In the listing below, the lines starting with the line with "The target is" and going on through the line with "The two are" are to be reproduced exactly, and only those.
"""
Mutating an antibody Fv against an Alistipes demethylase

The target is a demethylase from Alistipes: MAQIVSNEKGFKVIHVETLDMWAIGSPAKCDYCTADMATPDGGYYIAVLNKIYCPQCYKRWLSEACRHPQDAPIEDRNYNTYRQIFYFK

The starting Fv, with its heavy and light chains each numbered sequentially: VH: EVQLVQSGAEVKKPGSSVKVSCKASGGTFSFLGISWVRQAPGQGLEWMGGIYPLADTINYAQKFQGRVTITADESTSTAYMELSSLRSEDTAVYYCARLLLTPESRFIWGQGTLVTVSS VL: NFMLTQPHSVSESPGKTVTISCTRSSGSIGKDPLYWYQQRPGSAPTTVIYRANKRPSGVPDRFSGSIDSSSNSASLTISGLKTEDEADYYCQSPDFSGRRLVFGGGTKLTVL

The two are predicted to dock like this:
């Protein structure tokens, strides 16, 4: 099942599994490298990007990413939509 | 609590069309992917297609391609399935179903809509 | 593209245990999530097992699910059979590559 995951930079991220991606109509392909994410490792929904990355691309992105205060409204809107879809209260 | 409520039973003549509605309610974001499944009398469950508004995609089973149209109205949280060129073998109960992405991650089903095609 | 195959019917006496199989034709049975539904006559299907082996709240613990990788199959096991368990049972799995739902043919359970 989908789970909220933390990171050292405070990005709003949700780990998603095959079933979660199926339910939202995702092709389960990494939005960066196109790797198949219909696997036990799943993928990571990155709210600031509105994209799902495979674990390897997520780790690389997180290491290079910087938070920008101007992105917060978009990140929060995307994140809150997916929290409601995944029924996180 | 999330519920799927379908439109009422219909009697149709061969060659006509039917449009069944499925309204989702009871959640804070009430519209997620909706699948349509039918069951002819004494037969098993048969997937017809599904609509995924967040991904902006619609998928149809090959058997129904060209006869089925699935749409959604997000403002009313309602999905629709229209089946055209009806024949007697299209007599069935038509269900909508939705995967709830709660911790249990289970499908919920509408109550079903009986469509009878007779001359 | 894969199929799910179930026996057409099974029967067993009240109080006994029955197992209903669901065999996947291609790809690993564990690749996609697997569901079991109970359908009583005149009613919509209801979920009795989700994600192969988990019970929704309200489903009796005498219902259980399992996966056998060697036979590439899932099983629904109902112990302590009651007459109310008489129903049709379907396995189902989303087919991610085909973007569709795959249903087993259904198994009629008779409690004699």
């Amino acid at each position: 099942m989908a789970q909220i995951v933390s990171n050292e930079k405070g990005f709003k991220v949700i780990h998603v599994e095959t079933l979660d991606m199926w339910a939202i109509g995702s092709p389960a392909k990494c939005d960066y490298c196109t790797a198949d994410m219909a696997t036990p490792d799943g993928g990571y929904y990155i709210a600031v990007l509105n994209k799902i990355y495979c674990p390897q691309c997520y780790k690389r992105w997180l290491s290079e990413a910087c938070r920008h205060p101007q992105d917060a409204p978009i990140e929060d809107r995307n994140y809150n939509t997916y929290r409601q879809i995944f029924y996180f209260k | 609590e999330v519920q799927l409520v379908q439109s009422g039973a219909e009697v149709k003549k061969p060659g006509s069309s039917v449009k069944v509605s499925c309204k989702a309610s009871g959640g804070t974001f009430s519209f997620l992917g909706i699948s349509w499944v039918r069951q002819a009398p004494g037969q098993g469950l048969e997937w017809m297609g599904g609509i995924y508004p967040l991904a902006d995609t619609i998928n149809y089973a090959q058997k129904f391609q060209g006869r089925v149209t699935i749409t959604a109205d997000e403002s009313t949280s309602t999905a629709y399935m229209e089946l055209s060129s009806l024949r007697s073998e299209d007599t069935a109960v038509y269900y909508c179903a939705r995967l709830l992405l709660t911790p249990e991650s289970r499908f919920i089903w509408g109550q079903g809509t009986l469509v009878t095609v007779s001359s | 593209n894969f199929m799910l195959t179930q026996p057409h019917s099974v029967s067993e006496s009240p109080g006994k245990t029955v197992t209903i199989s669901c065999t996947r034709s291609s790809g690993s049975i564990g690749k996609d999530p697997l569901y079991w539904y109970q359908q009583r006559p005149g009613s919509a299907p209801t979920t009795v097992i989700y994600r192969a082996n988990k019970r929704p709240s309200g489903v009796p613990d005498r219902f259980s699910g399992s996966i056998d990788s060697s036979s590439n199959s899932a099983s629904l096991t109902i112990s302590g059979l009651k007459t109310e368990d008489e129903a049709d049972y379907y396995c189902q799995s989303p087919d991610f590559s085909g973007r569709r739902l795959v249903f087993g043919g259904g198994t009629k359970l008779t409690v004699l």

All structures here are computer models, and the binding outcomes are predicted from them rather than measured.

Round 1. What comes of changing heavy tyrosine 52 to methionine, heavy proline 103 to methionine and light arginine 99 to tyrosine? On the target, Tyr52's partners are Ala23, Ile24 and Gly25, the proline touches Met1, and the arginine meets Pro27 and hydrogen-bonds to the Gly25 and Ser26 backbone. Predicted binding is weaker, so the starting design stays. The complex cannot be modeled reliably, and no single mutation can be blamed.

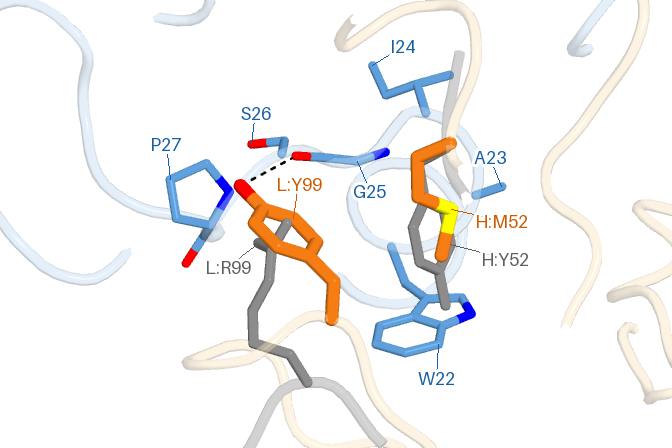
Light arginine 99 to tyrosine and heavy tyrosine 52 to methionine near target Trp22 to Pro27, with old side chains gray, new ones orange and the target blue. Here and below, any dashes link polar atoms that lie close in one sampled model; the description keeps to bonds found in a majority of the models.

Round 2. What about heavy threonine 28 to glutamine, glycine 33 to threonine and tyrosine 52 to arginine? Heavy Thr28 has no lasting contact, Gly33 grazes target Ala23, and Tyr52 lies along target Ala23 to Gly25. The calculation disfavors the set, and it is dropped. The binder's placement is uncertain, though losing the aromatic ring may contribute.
"""
[Solution below]:
The target is a demethylase from Alistipes: MAQIVSNEKGFKVIHVETLDMWAIGSPAKCDYCTADMATPDGGYYIAVLNKIYCPQCYKRWLSEACRHPQDAPIEDRNYNTYRQIFYFK

The starting Fv, with its heavy and light chains each numbered sequentially: VH: EVQLVQSGAEVKKPGSSVKVSCKASGGTFSFLGISWVRQAPGQGLEWMGGIYPLADTINYAQKFQGRVTITADESTSTAYMELSSLRSEDTAVYYCARLLLTPESRFIWGQGTLVTVSS VL: NFMLTQPHSVSESPGKTVTISCTRSSGSIGKDPLYWYQQRPGSAPTTVIYRANKRPSGVPDRFSGSIDSSSNSASLTISGLKTEDEADYYCQSPDFSGRRLVFGGGTKLTVL

The two are predicted to dock like this:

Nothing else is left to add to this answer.